"""

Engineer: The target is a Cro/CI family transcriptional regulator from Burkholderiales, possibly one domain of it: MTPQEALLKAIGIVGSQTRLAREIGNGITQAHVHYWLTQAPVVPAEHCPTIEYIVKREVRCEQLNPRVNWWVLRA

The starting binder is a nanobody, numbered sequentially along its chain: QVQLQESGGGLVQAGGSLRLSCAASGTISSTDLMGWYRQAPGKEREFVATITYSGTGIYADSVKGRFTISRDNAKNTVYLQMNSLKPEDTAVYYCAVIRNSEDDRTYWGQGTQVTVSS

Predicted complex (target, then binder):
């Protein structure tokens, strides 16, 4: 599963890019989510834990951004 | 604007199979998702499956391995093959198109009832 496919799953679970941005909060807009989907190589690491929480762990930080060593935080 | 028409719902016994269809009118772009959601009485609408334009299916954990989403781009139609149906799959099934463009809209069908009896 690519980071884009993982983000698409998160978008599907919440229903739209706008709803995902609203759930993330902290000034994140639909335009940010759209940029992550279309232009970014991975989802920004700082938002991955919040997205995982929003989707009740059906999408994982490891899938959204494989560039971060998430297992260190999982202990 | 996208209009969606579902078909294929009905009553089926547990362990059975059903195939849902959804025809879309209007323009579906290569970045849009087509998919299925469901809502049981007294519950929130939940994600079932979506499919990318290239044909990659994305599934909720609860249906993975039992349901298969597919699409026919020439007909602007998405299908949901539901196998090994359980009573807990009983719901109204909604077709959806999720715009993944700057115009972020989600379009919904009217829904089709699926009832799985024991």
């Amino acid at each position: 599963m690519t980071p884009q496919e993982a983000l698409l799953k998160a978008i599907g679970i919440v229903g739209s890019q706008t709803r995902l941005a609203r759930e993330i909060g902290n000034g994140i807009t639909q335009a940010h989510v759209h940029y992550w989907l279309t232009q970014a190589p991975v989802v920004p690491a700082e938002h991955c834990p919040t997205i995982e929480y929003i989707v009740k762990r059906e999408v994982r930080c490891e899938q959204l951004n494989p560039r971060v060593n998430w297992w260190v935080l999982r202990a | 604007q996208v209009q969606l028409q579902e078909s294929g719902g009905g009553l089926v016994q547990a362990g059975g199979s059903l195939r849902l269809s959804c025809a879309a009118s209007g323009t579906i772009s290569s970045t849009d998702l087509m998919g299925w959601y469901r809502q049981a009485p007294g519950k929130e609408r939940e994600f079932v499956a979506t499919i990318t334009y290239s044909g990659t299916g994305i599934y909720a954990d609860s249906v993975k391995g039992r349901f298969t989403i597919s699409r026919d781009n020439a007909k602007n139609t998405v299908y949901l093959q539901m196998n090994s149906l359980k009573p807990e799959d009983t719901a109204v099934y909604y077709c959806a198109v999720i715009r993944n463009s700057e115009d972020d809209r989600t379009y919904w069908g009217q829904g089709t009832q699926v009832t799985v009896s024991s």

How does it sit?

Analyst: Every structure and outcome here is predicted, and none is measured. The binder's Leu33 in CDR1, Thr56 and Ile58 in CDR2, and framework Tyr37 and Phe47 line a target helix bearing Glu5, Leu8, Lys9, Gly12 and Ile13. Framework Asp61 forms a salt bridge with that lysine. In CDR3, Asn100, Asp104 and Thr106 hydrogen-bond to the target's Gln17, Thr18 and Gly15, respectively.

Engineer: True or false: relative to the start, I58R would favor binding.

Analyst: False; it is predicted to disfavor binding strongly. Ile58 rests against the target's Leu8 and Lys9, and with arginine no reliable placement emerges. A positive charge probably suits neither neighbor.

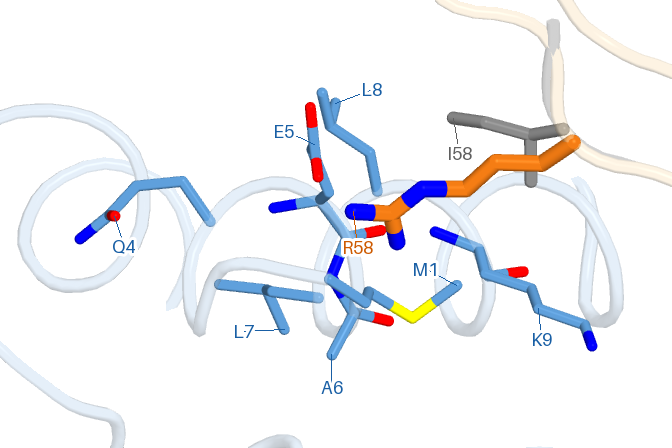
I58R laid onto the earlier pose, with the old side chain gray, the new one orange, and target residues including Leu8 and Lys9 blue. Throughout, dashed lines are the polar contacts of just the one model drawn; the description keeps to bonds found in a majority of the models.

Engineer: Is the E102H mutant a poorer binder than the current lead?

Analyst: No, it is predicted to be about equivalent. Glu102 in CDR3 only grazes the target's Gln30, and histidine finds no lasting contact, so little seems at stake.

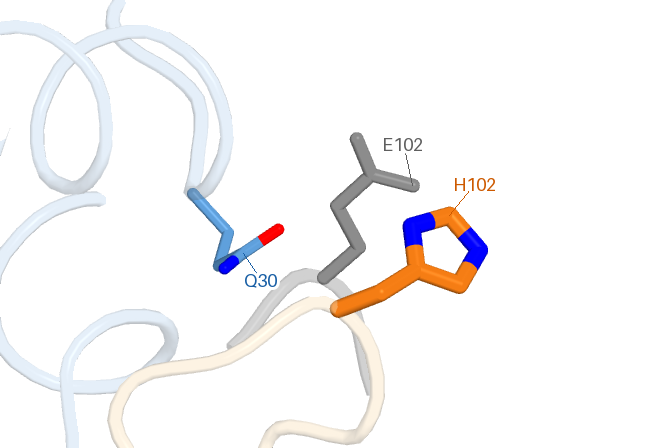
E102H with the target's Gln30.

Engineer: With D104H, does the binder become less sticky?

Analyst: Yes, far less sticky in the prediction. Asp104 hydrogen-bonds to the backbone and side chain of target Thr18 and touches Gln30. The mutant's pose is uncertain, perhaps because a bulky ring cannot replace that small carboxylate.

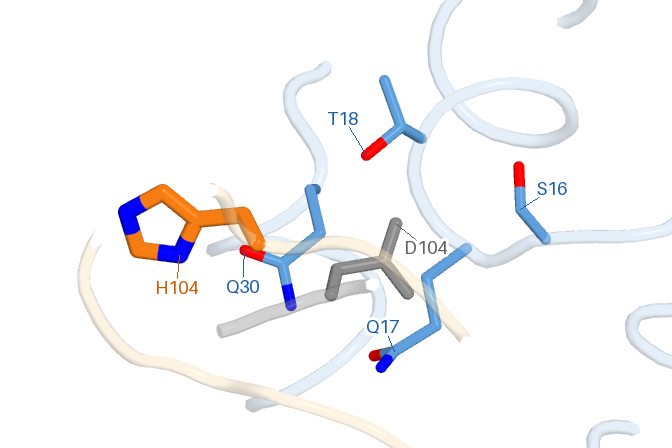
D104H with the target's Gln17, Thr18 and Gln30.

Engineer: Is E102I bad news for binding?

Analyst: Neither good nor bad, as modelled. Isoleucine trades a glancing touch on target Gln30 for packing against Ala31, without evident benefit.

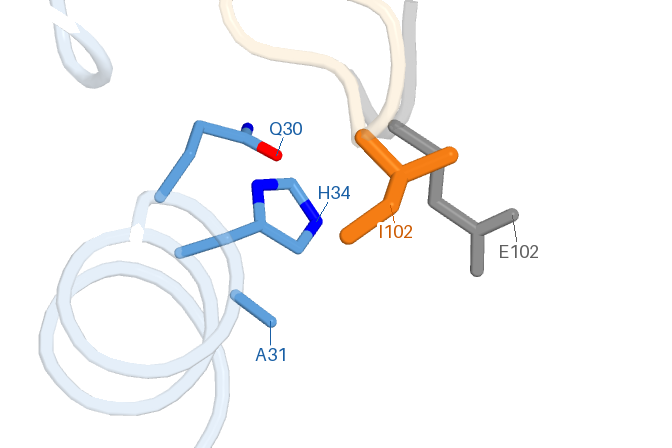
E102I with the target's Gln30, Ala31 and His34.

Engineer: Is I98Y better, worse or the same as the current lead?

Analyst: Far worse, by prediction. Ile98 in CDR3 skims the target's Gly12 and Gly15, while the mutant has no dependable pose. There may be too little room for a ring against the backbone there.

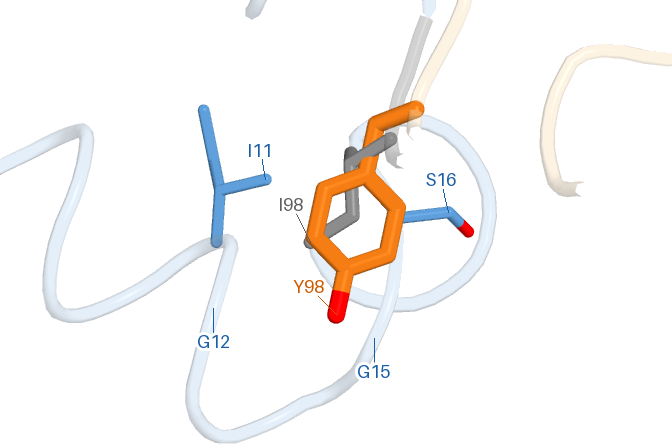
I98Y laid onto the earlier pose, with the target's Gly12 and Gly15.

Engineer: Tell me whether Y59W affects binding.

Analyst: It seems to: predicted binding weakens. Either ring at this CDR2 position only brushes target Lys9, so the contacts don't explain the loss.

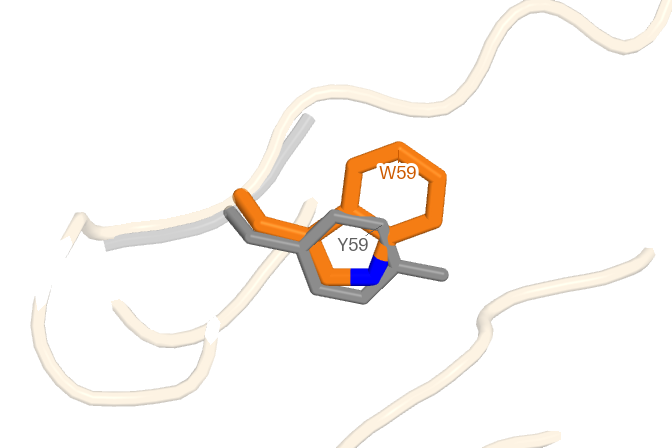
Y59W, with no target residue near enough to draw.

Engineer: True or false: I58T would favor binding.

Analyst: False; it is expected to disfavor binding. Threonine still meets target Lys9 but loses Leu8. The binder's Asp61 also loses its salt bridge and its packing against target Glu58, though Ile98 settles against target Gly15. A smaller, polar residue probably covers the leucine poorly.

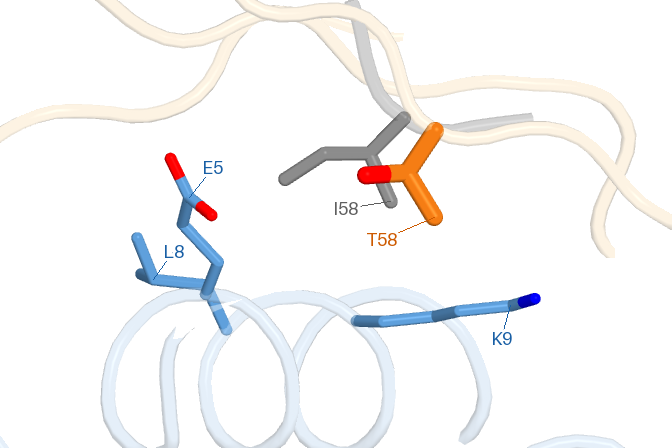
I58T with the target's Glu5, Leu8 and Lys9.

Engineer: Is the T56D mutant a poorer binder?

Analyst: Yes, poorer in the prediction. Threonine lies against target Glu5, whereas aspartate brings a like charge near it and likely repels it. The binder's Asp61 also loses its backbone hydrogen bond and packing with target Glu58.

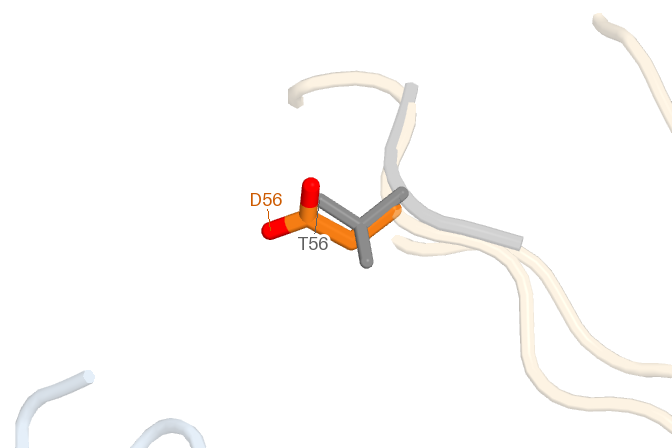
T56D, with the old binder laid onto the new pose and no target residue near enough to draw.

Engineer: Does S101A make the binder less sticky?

"""

How to complete this task | Only lines of the data holding the word "onto" go in the answer. Please copy each of them.

Answer box |
I58R laid onto the earlier pose, with the old side chain gray, the new one orange, and target residues including Leu8 and Lys9 blue. Throughout, dashed lines are the polar contacts of just the one model drawn; the description keeps to bonds found in a majority of the models.
I98Y laid onto the earlier pose, with the target's Gly12 and Gly15.
T56D, with the old binder laid onto the new pose and no target residue near enough to draw.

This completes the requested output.